- [INFORMATION GIVEN]:
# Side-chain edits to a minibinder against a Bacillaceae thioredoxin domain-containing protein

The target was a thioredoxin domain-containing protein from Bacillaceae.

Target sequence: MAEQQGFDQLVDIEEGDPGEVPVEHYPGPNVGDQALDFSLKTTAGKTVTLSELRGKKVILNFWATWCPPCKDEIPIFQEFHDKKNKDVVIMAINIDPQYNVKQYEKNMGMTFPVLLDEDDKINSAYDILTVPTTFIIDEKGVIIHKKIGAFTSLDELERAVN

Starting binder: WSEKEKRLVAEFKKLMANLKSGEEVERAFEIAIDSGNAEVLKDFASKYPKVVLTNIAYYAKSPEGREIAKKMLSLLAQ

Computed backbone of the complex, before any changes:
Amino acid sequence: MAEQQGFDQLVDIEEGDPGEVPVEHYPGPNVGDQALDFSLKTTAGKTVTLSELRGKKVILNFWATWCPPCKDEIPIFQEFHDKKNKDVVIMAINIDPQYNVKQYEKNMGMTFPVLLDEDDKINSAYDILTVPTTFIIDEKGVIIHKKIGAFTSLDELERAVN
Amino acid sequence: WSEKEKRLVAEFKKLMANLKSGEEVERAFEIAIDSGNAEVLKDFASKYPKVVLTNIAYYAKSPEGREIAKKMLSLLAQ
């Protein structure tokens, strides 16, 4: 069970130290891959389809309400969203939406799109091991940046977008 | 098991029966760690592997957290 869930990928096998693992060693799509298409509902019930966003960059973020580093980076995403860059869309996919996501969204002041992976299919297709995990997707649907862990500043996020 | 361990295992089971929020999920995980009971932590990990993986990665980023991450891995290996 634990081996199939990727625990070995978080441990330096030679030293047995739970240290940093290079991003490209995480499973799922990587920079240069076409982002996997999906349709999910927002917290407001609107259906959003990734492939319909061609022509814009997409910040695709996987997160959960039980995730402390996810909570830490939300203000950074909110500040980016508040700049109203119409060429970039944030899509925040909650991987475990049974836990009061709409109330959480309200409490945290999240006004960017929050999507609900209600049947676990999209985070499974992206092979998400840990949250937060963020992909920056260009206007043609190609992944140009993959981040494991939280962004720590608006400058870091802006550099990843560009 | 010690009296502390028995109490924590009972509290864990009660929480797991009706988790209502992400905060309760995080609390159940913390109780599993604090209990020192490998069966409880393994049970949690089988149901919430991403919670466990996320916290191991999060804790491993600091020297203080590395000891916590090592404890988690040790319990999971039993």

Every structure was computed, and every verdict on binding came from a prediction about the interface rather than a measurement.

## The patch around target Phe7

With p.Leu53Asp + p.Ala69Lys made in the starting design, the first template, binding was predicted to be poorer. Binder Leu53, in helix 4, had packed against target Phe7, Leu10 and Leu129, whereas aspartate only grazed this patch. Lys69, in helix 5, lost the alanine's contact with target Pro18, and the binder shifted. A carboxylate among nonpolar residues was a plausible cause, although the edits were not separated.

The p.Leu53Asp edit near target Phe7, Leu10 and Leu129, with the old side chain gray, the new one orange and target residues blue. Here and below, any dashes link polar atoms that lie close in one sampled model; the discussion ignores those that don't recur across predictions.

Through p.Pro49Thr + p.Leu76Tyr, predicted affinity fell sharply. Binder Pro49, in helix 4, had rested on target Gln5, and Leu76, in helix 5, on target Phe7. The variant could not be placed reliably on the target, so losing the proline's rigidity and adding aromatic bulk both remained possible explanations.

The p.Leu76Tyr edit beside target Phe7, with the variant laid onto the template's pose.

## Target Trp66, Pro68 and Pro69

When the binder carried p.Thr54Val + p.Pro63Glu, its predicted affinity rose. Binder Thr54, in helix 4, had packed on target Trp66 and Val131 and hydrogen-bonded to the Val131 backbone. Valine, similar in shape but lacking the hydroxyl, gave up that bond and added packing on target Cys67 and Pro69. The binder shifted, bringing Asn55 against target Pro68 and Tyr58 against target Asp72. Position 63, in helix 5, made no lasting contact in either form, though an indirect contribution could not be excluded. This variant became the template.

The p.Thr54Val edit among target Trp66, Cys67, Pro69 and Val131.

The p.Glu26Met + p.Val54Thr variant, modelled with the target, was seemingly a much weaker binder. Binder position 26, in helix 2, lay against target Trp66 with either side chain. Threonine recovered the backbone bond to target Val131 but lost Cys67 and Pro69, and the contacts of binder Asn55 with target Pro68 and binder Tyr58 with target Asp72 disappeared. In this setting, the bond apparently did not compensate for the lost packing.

* * *

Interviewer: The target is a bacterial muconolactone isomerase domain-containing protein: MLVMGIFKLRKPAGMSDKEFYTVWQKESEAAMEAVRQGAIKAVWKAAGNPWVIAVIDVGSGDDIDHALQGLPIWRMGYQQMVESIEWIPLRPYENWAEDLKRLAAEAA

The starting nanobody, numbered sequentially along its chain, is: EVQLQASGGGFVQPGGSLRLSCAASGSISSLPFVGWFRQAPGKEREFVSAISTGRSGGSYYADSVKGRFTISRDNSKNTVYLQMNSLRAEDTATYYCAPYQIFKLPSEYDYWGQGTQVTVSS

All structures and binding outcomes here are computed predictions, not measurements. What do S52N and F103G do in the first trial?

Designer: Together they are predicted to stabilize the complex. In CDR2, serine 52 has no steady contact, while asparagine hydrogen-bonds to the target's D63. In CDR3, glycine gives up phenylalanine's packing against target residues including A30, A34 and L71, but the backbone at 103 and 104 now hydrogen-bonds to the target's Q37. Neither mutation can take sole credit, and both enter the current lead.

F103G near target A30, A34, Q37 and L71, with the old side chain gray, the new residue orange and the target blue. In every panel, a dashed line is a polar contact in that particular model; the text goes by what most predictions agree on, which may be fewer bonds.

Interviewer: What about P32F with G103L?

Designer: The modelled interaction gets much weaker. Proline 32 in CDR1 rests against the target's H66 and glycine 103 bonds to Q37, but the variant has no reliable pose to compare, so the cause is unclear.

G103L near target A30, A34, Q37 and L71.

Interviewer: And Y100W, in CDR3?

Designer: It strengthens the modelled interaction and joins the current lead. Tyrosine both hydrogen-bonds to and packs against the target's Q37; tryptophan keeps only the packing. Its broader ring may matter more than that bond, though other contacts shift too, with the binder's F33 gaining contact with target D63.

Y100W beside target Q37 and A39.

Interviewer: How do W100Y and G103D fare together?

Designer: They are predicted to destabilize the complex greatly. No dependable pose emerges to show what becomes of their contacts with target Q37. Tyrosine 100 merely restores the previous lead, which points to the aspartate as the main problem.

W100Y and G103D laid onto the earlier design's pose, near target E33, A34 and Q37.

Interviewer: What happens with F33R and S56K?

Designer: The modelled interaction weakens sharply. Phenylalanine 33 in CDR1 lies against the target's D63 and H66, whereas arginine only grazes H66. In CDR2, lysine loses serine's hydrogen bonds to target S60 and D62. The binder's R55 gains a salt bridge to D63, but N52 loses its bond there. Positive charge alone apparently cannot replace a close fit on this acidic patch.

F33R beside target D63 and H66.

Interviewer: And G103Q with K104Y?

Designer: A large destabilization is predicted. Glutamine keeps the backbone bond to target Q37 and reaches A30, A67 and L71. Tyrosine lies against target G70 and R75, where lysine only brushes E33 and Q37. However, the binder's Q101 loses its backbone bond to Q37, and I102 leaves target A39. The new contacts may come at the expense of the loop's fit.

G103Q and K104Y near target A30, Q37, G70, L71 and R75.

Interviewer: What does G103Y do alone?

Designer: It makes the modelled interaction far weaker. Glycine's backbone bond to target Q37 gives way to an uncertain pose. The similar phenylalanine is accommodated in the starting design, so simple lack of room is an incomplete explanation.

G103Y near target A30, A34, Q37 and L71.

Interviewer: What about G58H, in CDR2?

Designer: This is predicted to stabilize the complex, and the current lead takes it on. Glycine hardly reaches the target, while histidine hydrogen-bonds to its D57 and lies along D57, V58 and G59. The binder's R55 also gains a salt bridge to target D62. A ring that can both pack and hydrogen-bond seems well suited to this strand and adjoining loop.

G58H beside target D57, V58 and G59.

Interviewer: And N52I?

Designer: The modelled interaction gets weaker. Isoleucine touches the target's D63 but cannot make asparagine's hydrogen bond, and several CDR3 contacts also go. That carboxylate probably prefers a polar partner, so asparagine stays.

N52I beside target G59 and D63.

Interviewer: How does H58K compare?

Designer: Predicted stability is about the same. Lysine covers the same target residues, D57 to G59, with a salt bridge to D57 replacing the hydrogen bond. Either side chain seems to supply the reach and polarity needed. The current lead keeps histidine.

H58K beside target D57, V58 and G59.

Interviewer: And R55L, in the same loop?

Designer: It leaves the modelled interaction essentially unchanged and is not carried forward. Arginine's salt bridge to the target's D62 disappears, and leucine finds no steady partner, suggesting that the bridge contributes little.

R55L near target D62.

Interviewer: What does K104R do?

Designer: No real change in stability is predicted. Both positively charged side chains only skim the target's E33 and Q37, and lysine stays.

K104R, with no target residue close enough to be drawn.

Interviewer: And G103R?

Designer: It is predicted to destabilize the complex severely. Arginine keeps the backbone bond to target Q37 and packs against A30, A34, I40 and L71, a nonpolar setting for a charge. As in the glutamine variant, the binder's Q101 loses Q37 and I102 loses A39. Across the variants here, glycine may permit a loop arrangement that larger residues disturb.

- [ASSIGNMENT]: Write out every line of the preceding listing that contains "compare".

- [RESPONSE]:
Designer: The modelled interaction gets much weaker. Proline 32 in CDR1 rests against the target's H66 and glycine 103 bonds to Q37, but the variant has no reliable pose to compare, so the cause is unclear.
Interviewer: How does H58K compare?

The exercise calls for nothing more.